Here’s my question: The American right has dissociative identity disorder. On the one hand, it gets all sexed up about hyper masculine authority figures steamrolling problems with grit and violence; it loves its strong men. On the other hand, it worships individual liberty, distrusts powerful centralized government, and revels in conspiracies about who’s actually pulling the strings (either Jews or communists, but most likely communist Jews). The question before us today is whether the radical right will recognize the anti-liberty bent of its own authoritarian regime. Perhaps the Big Beautiful Bill, with its oligarchic aftertaste, will wake folk up. As to the left - find a fucking message of inclusivity that taps the emotions of struggling cis het white folk (they are legion) or watch your freedoms burn.
The Ugly:
– Communications Breakdown: My block is a classic Western Addition San Francisco street. Apartment buildings sit at either corner and in between is a long row of Edwardian duplexes. In the two buildings just to my north, there’s a college writing instructor and a technical writing editor. Then me, a business communications writer. The college instructor quit her job (in part) because of ChatGPT; she couldn’t evaluate student generated writing from AI generated writing. The editor’s company is trying to trim his department by more than 50% through the installation of AI. And I’ve struggled to find work after my job was offshored and AI-enhanced. We are all of us north of 45 years of age. We are all of us facing redundancy for the skills we’ve honed in our professional careers.
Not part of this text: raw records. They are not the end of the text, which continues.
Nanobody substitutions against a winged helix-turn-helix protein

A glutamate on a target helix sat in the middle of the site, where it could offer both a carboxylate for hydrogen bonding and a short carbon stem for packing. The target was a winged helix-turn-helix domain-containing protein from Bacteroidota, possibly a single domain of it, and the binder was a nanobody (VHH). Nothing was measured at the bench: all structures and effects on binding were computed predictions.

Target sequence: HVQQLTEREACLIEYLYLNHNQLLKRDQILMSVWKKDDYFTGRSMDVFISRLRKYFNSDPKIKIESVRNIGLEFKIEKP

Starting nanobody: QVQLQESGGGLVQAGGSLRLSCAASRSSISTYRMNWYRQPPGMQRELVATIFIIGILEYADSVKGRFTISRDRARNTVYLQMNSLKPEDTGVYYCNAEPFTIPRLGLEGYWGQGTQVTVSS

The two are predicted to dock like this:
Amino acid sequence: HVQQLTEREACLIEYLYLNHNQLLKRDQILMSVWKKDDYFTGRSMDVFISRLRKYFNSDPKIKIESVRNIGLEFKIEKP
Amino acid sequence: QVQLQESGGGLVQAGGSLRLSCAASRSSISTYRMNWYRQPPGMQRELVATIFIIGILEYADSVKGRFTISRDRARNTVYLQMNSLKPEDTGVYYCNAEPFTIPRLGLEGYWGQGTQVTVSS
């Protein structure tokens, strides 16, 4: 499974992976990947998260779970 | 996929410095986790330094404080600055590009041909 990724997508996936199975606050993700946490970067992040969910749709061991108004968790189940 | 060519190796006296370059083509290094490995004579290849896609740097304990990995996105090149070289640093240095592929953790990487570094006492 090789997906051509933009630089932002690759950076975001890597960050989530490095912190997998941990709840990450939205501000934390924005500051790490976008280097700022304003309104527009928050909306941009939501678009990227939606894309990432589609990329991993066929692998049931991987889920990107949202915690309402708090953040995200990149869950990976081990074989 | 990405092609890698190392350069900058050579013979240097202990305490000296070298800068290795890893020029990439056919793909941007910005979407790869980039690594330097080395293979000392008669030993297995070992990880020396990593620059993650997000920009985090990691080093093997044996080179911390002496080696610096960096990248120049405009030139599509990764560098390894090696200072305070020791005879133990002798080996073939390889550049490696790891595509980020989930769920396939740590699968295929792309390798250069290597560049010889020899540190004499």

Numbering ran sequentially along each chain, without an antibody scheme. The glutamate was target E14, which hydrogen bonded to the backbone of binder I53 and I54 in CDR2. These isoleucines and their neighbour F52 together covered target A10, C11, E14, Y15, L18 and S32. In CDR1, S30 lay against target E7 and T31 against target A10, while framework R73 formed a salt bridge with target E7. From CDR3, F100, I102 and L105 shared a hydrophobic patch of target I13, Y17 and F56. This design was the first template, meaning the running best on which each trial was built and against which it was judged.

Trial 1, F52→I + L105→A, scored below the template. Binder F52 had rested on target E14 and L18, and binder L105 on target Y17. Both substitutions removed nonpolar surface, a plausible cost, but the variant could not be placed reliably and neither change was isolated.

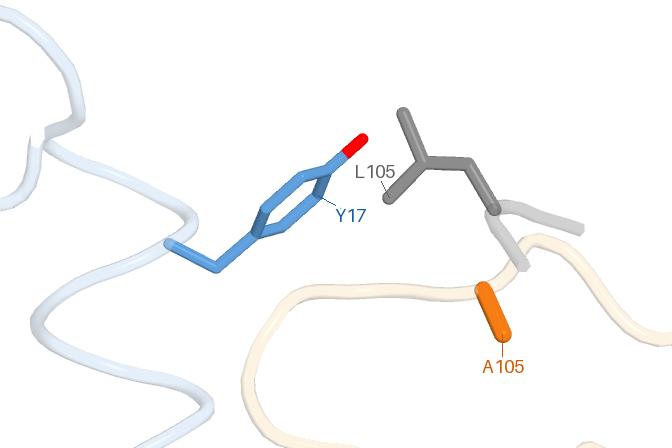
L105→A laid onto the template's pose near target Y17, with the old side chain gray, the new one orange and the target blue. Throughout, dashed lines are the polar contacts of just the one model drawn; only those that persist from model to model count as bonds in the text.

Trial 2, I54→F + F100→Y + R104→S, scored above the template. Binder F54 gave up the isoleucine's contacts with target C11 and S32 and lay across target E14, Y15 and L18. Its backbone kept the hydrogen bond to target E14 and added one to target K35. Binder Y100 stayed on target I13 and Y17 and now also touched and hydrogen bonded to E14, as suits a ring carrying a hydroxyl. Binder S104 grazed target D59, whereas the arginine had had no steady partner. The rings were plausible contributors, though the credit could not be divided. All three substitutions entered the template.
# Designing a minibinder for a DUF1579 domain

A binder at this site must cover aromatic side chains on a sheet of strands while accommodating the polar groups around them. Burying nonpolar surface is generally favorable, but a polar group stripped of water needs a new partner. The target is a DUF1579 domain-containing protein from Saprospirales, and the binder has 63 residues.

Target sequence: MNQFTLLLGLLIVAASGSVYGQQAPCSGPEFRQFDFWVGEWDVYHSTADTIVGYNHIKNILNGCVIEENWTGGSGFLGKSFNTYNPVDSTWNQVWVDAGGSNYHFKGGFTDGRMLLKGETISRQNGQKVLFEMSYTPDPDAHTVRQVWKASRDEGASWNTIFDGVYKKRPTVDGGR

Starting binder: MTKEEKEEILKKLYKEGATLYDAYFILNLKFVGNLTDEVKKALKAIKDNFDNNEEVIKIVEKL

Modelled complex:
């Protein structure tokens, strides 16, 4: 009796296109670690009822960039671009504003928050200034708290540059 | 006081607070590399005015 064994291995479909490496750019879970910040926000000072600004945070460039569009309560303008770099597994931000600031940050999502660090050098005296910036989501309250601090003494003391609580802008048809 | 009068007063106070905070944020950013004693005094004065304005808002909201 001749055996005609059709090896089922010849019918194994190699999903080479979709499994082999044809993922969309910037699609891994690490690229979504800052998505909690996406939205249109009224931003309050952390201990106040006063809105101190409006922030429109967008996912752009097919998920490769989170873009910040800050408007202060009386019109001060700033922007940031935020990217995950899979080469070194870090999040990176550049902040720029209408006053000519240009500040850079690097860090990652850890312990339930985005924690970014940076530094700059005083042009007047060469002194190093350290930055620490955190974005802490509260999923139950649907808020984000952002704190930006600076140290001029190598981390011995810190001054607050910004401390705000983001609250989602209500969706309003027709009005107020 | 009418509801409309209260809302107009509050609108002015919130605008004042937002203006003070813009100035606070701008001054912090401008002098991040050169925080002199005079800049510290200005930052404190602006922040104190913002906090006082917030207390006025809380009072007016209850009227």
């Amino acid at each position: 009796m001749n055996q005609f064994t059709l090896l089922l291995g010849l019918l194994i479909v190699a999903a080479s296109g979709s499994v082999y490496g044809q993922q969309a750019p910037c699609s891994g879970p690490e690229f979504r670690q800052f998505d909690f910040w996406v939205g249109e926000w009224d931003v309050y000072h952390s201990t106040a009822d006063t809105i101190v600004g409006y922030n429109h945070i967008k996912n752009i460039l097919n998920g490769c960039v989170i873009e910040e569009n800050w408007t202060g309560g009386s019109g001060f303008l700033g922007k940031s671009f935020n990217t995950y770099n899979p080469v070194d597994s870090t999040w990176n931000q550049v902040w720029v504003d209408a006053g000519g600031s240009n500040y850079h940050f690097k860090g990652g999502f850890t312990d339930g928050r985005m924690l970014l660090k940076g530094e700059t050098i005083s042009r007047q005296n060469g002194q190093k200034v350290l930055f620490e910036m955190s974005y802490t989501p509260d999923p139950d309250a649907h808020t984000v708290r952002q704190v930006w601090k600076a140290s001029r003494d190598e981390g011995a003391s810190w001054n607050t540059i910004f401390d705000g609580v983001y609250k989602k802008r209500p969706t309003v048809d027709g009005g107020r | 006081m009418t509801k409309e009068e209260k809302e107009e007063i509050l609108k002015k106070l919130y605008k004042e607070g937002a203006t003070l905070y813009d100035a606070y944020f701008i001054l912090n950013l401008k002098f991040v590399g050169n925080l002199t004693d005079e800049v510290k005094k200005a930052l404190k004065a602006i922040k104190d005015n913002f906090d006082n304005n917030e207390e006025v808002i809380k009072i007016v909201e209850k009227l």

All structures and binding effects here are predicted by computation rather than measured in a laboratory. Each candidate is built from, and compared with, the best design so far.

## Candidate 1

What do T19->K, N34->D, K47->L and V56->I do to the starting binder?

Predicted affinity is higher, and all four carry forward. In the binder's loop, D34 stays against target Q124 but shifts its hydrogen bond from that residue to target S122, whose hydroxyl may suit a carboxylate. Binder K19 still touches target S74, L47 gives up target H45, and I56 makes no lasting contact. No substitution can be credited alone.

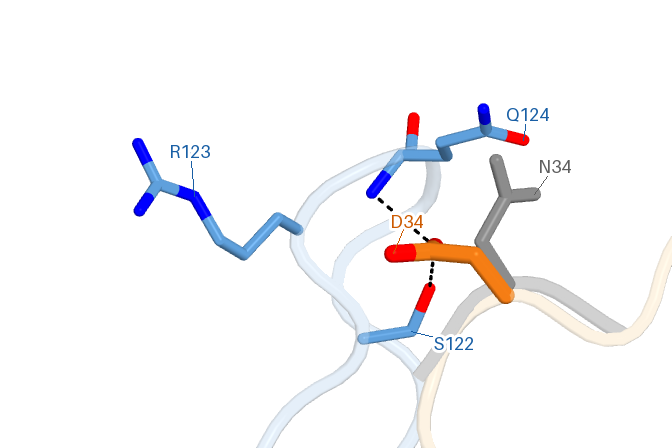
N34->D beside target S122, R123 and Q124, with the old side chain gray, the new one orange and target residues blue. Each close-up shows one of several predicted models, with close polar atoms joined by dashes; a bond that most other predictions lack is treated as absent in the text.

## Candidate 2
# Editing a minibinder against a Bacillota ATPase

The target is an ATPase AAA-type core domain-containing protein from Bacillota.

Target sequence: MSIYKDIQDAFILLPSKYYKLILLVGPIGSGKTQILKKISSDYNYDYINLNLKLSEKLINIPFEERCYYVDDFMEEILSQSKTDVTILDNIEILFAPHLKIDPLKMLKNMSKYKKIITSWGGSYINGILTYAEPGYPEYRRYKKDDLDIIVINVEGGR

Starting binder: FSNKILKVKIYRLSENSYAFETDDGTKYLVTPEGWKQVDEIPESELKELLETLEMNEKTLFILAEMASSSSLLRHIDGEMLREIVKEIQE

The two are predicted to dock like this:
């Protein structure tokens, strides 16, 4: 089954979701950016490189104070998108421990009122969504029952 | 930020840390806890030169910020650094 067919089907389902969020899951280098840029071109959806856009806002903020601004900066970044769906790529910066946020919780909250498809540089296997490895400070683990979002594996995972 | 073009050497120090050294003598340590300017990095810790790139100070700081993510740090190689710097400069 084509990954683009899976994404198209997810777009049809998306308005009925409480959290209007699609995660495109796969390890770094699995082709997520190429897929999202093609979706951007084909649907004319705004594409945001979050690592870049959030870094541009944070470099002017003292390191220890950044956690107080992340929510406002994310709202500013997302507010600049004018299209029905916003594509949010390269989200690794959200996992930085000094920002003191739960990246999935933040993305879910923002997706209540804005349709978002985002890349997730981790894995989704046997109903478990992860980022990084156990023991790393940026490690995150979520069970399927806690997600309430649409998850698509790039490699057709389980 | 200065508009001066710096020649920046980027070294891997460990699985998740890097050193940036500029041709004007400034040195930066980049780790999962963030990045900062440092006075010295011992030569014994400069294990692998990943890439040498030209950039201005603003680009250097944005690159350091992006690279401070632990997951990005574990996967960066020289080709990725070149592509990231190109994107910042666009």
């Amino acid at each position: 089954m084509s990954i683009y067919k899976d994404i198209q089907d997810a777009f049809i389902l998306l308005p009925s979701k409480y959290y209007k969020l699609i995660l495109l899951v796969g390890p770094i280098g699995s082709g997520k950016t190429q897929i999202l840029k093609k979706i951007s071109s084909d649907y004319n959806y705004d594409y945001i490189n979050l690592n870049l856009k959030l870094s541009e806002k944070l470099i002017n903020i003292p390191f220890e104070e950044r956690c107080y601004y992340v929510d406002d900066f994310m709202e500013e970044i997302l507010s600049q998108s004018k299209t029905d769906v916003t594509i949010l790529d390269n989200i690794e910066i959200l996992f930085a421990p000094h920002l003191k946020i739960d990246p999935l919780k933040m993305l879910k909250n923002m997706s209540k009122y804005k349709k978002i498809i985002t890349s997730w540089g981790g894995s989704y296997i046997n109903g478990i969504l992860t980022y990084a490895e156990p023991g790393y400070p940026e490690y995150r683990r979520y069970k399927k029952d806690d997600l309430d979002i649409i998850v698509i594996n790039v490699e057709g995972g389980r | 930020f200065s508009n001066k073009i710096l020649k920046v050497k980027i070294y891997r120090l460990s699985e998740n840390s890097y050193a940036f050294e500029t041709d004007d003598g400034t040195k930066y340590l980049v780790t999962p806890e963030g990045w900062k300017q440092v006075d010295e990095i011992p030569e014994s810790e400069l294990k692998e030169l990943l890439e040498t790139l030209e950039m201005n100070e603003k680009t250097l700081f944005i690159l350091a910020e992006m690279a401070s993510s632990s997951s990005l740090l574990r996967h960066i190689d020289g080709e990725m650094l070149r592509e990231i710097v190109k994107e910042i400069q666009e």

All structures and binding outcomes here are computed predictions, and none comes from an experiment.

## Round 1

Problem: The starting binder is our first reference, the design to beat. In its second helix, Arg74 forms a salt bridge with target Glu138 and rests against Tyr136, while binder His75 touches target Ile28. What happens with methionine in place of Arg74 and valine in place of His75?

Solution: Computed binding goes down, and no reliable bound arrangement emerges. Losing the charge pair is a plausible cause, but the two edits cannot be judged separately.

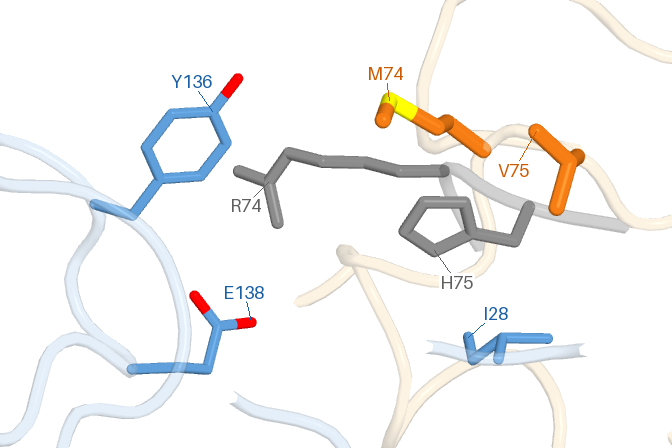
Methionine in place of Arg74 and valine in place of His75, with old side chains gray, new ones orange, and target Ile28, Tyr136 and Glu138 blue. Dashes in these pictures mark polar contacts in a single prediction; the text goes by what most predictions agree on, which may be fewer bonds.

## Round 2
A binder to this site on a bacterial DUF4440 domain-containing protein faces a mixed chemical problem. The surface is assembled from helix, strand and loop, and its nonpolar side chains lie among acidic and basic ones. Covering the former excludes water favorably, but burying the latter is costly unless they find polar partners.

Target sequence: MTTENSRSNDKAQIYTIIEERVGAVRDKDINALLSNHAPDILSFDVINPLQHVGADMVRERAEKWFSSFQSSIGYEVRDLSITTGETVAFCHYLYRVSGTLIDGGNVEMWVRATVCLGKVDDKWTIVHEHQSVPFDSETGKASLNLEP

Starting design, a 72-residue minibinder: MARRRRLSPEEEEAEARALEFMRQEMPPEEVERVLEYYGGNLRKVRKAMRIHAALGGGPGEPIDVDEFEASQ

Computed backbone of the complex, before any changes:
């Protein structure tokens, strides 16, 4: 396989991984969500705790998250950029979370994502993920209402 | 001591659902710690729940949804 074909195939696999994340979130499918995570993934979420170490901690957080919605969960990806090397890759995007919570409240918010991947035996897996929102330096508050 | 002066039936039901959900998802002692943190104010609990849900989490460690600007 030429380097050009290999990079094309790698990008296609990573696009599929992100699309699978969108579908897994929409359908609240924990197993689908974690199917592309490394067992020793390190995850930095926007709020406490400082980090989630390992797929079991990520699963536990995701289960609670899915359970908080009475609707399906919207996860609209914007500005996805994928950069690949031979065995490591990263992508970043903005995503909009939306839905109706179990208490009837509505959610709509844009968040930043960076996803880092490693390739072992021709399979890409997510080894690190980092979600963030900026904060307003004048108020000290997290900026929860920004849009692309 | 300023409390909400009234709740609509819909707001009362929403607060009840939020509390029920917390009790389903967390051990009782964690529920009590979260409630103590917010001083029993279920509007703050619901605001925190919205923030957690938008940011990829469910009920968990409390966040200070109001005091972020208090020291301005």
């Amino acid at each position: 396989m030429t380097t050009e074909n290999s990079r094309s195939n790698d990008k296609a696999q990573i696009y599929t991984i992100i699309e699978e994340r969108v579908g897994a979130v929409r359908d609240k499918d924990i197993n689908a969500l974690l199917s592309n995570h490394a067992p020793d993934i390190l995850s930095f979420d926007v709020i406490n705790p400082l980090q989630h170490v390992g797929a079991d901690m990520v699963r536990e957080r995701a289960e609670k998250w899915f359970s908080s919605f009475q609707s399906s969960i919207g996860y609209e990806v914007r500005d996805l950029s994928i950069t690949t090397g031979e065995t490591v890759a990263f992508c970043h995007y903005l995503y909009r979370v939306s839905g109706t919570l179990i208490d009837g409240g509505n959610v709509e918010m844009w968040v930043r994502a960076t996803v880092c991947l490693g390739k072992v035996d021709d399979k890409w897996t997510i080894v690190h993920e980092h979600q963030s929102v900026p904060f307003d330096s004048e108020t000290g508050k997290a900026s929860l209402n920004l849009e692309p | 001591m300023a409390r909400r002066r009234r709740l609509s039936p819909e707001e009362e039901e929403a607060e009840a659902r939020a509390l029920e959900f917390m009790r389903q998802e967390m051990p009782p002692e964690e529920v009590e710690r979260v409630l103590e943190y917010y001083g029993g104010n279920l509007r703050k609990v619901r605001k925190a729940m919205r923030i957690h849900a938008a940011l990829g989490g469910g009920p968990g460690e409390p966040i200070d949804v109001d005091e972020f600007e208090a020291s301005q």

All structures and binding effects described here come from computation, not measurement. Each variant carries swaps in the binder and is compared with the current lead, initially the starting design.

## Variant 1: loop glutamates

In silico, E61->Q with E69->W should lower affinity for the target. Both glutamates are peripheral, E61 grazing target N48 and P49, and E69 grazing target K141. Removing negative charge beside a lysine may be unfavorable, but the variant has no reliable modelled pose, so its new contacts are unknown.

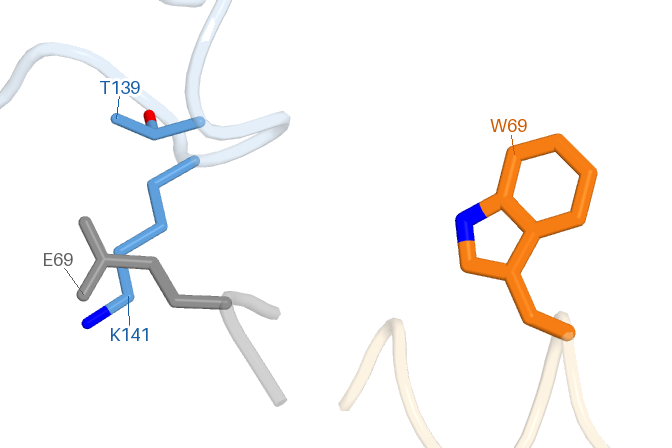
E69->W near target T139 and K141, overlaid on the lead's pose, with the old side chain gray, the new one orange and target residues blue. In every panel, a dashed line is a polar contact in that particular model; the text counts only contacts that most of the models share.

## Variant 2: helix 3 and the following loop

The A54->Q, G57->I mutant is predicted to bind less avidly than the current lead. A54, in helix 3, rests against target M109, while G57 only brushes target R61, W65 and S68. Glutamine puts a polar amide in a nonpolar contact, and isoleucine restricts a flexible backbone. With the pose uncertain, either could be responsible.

Meanwhile, I recently read that the unemployment rate for new college grads is on the rise as AI is doing much of the entry level work that people new to the job market were once tasked with. I’m still befuddled by the tech sector’s faith that displacing people from access to middle class incomes will somehow be good for them. As they save money on labor costs, they lose their customer base. It’s feeling a bit bleak to me as, when paired with Trump’s decimation of global free trade (which to be sure had its ugly downsides), the threat of higher prices coupled with fewer jobs seems a recipe for a legit depression. We’ll see. We’ll see. Boy howdy will we see.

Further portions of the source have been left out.